The number of images have grown now to roughly 80000. The scan, digikam does immediately after it started, takes about 6 seconds, which is in my opinion quite impressive for the configuration I am using.

So, no problems regarding startup scanning time :)
Comment 37 caulier.gilles 2014-08-06 08:50:17 UTC
Thanks for this feedback

Gilles Caulier
Comment 38 Paul Sommer 2014-10-02 03:01:29 UTC
Martin,
How did you manage to get that improvment in starting speedup?
I am using digikam 4.3 now with 40.000 images on a nfs share and a local database on a ssd drive and it still takes about 25 seconds to collect the images.

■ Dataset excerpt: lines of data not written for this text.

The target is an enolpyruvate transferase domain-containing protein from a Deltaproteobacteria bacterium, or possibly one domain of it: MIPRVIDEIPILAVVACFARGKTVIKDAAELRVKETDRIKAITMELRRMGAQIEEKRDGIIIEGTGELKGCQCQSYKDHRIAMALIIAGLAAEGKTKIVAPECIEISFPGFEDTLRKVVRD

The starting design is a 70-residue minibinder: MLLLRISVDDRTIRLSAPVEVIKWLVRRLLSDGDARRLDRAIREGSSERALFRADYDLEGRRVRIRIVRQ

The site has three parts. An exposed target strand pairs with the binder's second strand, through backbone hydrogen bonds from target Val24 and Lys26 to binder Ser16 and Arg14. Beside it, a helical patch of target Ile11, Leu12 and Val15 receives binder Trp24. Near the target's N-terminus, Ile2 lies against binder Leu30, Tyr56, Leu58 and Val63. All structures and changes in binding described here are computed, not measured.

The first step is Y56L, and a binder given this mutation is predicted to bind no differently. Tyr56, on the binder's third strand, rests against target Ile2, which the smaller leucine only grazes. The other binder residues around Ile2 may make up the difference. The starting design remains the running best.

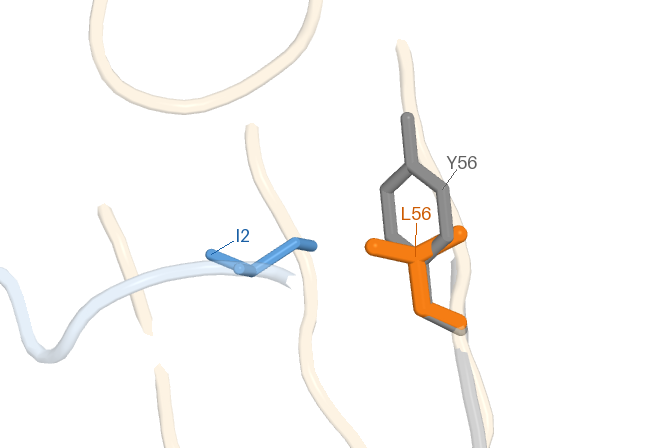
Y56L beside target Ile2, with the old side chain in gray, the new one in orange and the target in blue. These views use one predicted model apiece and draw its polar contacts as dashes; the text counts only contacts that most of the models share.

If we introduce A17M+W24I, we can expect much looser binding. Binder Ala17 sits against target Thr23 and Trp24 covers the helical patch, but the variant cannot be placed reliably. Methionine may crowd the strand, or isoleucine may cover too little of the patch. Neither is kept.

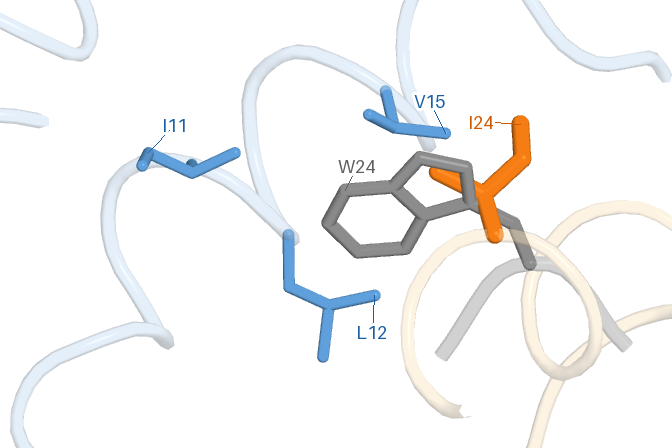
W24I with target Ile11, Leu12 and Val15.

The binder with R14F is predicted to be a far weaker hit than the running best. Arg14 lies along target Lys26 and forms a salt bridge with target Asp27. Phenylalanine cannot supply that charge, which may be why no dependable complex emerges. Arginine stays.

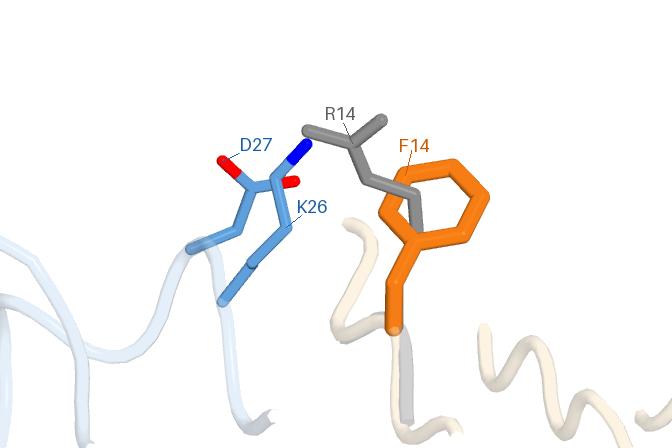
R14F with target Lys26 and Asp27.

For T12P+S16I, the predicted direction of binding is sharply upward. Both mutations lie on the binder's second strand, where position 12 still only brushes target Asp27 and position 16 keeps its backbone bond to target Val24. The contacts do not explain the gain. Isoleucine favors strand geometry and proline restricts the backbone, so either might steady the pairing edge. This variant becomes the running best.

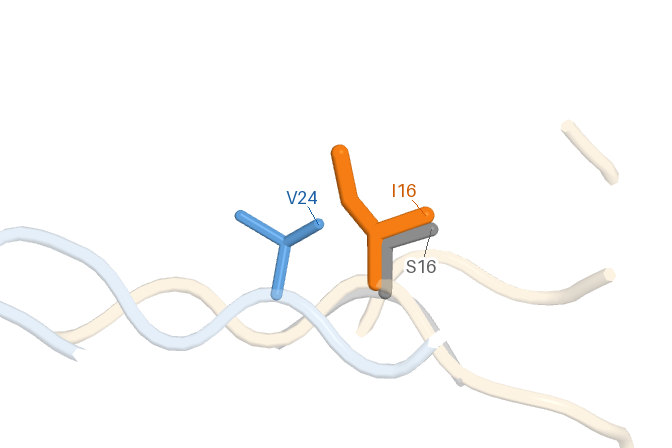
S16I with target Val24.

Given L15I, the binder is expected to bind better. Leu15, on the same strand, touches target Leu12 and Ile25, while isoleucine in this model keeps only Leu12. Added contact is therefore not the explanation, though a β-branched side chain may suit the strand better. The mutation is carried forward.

During that time Digikam reads AND WRITES 500 kb/sec to the network (why does it write at all with a local database??)

Even worse: directly after the start of digikam the current album is scanned again. This again takes 3 to 15 seconds depending on the album size and if Digikam had crashed (which happens every couple of minutes since I switched to 64bit Kubuntu).

Why has the "scan for new images on startup" switch been removed? 
It's so frustrating to see the "anti usability dogma" spreading all over KDE since a couple of years :(

So, for me this issue is not fixed at all.

If I can provide any further infos on that matter, please let me know.